RPAには、社員各々が意識的に自分のツールとして使用するAttended型と、ロボットを仮想的な社員と位置付けてデータセンター内のサーバーから動作させるUnattended型がある。
RPAの使用目的、自動化の対象となる業務、自社のIT環境を踏まえて、いずれかを選択する。

(2)RPA活用事例:データ加工作業
RPAの概要を踏まえた上で、実際のRPA活用事例として、弊社グループ(新日本有限責任監査法人)での「データ加工作業」にRPAを導入した取り組みを紹介する。
当事例は、監査で必要な仕訳データの加工を対象としているが、CAATの前工程のほか、あらゆるデータ加工の場面で幅広く活用できると思われる。

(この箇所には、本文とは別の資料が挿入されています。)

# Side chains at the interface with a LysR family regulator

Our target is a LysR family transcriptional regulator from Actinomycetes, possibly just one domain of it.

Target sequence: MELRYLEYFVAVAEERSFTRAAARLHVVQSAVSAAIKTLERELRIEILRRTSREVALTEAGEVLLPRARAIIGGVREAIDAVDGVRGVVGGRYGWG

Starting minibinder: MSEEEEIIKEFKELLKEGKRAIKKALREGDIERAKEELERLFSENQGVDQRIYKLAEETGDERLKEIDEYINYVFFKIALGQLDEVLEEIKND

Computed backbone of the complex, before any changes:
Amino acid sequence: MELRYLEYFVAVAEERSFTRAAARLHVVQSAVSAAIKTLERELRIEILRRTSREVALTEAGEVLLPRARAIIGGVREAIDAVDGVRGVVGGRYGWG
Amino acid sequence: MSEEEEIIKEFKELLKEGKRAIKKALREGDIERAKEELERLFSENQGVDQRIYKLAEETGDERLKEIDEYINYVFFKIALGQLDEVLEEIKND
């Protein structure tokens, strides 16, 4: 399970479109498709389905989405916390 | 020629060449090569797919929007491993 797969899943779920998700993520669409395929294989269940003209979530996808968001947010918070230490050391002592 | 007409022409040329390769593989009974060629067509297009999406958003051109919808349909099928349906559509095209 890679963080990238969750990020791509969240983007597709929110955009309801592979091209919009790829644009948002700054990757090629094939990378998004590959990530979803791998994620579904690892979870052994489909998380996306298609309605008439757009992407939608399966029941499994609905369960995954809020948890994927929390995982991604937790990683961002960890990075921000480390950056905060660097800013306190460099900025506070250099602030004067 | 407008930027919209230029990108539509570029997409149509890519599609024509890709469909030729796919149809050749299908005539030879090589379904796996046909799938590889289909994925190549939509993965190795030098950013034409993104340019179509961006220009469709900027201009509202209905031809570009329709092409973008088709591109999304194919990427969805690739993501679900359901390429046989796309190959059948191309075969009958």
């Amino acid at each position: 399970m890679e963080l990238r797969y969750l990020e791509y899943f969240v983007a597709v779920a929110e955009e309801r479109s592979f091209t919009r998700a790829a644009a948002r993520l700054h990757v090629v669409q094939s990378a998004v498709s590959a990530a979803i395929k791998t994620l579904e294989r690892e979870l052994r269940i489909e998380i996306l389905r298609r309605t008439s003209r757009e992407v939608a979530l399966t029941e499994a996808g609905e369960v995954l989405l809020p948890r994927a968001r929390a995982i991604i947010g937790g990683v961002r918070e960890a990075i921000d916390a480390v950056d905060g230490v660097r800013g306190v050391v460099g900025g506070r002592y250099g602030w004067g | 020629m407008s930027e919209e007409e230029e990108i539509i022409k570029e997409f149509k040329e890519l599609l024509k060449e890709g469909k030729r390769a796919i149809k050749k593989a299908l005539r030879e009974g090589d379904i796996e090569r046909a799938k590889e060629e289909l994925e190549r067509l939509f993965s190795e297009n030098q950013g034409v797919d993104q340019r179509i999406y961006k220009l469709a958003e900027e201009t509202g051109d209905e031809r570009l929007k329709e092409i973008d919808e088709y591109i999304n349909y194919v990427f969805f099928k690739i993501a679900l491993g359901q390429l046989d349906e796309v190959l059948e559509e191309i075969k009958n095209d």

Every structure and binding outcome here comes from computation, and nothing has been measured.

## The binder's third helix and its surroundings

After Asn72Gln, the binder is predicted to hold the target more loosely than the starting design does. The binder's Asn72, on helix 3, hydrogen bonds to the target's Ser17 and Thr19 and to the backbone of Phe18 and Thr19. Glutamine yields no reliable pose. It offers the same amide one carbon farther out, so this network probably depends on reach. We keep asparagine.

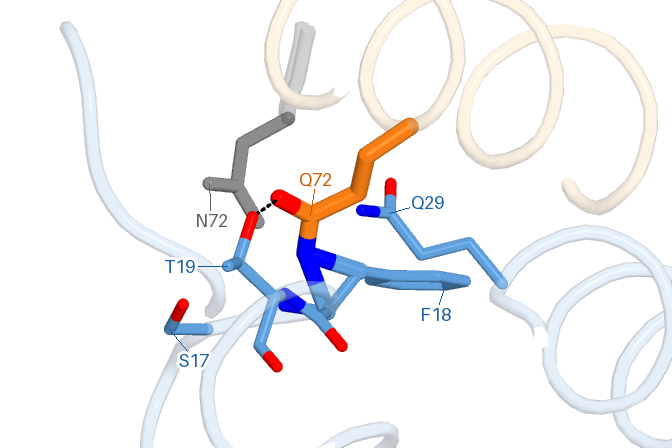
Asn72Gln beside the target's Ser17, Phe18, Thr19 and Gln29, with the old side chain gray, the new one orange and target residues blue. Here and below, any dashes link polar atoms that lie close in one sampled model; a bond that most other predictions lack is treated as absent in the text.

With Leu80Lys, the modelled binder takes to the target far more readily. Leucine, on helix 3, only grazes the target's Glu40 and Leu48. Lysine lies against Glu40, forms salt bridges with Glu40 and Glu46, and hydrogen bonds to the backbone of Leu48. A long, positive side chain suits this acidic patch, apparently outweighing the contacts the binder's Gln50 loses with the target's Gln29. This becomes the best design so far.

- 先端技術を活用した監査を実現するための取り組みを開始
- その基礎となる重要な作業が「仕訳データの加工」
- 「仕訳データ分析」そのものが高度化される中、その前段階の「データ加工作業」も高度化が必要
- クライアントの会計システムの多様性・仕訳データ形式の多様性、決算期に業務が集中等
- 手作業が避けられない状態

- 上図において、クライアントの会計システムから抽出したデータを分析ツールに取り込む前に、データ形式を整えて加工する作業が必要である。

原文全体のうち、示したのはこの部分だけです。